# Task goal
The answer must consist of every line in the records that contains the word "MKRYQFIVKGRVQGVGFRAFTQQKAAQLGLTGYVMNQMDNSVEIEAQGEENTLTKFQSALQKGSPFSAVDEVQAQEKQVHDHERSFSIRY".

-- -- --

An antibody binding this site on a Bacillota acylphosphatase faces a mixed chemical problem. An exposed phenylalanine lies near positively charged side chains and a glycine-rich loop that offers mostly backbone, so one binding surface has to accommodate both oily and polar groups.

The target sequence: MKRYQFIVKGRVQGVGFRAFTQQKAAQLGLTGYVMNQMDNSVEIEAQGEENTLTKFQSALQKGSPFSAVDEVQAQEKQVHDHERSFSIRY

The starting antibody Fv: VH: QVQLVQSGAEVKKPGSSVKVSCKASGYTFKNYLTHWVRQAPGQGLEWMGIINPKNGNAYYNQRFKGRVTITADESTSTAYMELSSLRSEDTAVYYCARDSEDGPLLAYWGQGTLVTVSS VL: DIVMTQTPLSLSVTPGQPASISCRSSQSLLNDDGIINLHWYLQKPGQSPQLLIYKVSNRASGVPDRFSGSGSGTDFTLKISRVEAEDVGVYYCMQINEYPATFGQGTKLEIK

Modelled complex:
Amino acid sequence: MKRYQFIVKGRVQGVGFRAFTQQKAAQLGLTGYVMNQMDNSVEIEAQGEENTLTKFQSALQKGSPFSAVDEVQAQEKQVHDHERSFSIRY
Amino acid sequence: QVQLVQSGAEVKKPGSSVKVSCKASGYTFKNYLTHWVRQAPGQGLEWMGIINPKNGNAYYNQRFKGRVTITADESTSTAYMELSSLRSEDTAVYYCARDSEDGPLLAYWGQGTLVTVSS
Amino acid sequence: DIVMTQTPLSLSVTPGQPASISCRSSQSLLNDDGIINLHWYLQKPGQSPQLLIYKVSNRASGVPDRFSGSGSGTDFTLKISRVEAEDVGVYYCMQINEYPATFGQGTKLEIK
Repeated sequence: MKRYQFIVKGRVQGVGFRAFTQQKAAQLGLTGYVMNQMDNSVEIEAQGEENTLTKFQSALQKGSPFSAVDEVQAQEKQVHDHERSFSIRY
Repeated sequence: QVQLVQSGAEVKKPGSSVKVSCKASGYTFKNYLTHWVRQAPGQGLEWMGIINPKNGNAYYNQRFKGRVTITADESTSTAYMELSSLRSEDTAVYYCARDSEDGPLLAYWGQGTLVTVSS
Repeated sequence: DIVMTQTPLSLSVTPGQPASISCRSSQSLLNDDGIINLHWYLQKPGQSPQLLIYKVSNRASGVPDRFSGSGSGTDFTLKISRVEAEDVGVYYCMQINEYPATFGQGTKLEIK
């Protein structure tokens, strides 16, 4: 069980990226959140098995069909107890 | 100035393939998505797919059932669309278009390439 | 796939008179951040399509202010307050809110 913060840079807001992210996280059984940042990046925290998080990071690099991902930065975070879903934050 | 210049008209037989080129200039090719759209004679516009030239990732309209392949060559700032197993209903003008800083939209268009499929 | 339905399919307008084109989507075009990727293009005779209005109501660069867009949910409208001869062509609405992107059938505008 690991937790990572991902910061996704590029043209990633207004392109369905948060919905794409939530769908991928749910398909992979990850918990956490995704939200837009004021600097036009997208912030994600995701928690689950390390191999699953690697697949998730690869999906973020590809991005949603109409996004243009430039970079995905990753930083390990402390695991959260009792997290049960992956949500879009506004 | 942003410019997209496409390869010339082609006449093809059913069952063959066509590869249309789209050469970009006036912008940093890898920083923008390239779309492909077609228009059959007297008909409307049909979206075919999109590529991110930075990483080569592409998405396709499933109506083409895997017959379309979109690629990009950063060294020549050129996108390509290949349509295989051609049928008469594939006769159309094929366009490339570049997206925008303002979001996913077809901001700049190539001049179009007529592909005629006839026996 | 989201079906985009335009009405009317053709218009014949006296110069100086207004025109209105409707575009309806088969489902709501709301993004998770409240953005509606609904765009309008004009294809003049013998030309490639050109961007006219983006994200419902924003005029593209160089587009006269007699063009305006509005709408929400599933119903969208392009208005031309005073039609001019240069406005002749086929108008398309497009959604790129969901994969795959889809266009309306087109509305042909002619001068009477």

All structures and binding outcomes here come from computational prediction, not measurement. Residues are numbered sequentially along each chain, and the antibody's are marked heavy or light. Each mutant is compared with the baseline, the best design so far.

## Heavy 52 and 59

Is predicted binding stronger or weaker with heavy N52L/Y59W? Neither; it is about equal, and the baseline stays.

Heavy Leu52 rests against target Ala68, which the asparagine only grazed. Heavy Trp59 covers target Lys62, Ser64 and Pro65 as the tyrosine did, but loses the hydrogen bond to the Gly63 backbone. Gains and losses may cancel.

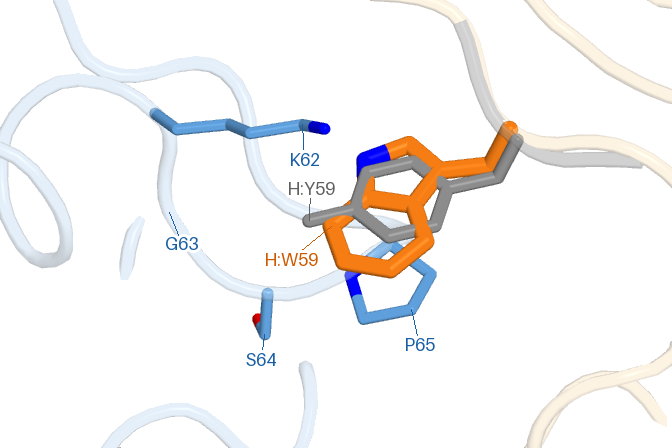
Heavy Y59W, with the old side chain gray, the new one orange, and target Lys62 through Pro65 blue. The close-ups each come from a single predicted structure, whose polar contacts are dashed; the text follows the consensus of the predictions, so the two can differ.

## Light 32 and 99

-- -- --

# Exercise answer
The target sequence: MKRYQFIVKGRVQGVGFRAFTQQKAAQLGLTGYVMNQMDNSVEIEAQGEENTLTKFQSALQKGSPFSAVDEVQAQEKQVHDHERSFSIRY
Amino acid sequence: MKRYQFIVKGRVQGVGFRAFTQQKAAQLGLTGYVMNQMDNSVEIEAQGEENTLTKFQSALQKGSPFSAVDEVQAQEKQVHDHERSFSIRY
Repeated sequence: MKRYQFIVKGRVQGVGFRAFTQQKAAQLGLTGYVMNQMDNSVEIEAQGEENTLTKFQSALQKGSPFSAVDEVQAQEKQVHDHERSFSIRY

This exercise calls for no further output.